Is it hyperbolic to compare The Hills to The Godfather II? One is a spin-off and one is a sequel, but many would agree that both surpass their antecedents. The Hills took the best stars from Laguna Beach and somehow threw them in with a cast that was just as good, if not better, than them. Laguna Beach may have done it first, but The Hills did it best, and created a number of cultural touchstones in the process. Where would we be without Audrina’s dead eyes, Spencer and Heidi’s crystals, and LC’s mascara smears?
For six seasons, The Hills followed Lauren Conrad (and later, Kristen Cavallari) and her friends as they navigated extremely dumb jobs, roommate and friend tiffs, and nights out at Les Deux, the Hollywood nightclub whose name they constantly mispronounced. Many claimed it as a guilty pleasure, and it didn’t take long for it to surpass the popularity of its predecessor.

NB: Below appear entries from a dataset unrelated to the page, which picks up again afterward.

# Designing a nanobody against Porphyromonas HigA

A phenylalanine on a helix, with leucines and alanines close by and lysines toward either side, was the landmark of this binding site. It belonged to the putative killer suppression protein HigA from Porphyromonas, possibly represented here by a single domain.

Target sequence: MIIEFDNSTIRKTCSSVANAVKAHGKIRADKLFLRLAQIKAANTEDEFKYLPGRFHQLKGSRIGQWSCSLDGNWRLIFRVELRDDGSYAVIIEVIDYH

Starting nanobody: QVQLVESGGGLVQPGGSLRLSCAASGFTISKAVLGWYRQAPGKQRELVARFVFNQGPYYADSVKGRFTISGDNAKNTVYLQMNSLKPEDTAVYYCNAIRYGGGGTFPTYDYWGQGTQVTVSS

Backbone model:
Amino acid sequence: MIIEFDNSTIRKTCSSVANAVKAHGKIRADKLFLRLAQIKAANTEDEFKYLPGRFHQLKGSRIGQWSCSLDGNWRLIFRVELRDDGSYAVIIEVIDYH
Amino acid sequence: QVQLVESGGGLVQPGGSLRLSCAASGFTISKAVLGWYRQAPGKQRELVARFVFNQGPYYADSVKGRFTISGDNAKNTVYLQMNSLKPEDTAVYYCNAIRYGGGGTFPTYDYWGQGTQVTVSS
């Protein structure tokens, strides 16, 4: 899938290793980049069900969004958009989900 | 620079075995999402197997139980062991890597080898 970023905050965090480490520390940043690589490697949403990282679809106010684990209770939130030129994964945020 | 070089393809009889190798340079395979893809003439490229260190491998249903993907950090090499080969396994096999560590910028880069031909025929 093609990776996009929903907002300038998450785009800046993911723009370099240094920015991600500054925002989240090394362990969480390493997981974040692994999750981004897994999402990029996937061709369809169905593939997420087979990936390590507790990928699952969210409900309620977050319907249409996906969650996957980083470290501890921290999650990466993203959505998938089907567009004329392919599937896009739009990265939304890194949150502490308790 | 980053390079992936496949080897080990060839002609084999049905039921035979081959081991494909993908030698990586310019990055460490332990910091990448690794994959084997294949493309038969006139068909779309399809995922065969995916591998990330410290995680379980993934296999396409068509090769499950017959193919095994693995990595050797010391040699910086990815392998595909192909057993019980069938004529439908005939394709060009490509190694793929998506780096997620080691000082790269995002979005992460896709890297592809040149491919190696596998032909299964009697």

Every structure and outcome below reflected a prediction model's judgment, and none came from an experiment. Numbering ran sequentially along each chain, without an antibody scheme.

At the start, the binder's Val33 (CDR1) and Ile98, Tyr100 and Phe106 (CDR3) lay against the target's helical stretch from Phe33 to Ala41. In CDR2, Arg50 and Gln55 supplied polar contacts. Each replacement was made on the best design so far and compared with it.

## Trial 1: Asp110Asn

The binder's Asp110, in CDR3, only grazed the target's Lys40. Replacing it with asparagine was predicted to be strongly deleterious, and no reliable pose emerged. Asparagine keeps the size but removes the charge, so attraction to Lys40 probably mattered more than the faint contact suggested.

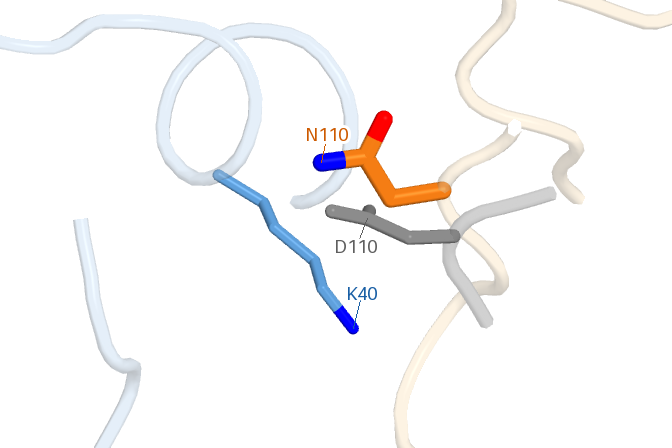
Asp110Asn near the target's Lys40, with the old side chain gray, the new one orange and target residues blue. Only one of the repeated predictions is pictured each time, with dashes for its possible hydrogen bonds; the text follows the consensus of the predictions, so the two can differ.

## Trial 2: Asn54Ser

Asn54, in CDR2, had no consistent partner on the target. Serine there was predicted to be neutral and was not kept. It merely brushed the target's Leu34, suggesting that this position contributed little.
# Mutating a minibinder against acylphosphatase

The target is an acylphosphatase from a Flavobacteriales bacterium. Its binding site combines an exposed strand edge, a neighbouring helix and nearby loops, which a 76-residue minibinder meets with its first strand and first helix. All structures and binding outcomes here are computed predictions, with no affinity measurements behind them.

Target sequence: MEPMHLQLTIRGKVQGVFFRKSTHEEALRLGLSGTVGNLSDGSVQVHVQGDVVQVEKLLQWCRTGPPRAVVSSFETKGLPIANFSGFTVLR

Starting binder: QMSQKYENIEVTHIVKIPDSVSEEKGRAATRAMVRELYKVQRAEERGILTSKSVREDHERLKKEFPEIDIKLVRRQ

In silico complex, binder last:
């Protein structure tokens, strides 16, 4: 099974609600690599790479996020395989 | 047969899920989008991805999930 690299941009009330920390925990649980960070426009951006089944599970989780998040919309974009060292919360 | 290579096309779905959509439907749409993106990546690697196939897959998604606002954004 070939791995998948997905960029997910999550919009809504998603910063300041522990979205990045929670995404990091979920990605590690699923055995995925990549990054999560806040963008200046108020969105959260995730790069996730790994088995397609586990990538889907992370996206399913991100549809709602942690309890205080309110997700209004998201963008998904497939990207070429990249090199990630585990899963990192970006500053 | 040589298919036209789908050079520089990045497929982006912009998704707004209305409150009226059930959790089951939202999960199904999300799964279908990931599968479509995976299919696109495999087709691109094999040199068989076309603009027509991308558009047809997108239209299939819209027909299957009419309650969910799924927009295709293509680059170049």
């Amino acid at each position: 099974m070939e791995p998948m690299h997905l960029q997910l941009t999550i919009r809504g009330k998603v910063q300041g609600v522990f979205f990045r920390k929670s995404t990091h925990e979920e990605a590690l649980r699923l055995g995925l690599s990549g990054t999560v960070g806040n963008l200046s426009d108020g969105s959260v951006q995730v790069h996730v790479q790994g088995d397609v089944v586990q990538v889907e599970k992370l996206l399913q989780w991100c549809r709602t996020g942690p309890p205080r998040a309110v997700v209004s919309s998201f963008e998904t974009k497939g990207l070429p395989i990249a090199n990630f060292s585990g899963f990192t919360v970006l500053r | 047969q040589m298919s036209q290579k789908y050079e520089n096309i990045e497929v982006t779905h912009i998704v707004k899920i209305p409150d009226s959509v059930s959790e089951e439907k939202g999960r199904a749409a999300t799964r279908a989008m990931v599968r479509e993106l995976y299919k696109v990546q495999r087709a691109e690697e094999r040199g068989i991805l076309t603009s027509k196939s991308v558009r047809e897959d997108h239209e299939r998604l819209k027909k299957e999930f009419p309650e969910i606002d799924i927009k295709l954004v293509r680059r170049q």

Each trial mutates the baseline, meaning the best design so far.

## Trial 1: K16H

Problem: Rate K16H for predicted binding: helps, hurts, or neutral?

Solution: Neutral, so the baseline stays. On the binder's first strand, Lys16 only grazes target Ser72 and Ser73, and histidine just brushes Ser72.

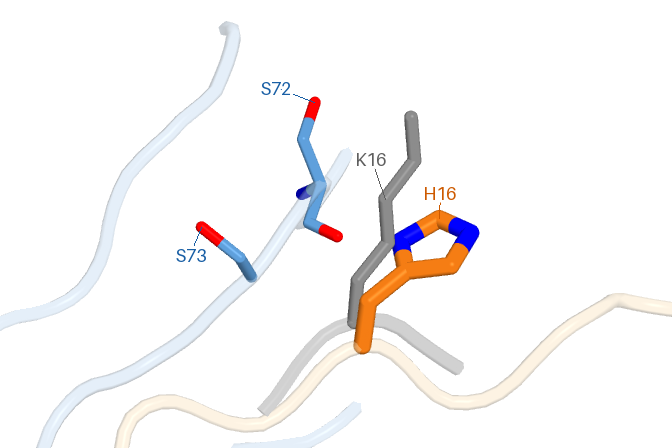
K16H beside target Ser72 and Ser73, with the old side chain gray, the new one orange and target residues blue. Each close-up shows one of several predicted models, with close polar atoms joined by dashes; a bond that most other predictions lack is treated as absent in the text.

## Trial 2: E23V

Moreso than any of its contemporaries, The Hills seemed to blur the lines between reality and scripted TV. Critics often came at the show for this reason and called its plotlines contrived. However, The Hills also had the audacity to embrace that criticism and lampoon it in the final moments of the show’s finale. Cameras revealed the final farewell scene between two of the cast members had been fake. Producers had shot it in a backlot, in front of a Hollywood Hills backdrop. It was a self-referential stroke of genius, and the perfect cap off to a six-season run that managed to be entertaining despite the fact that the cast spent so much time staring at each other awkwardly without saying anything.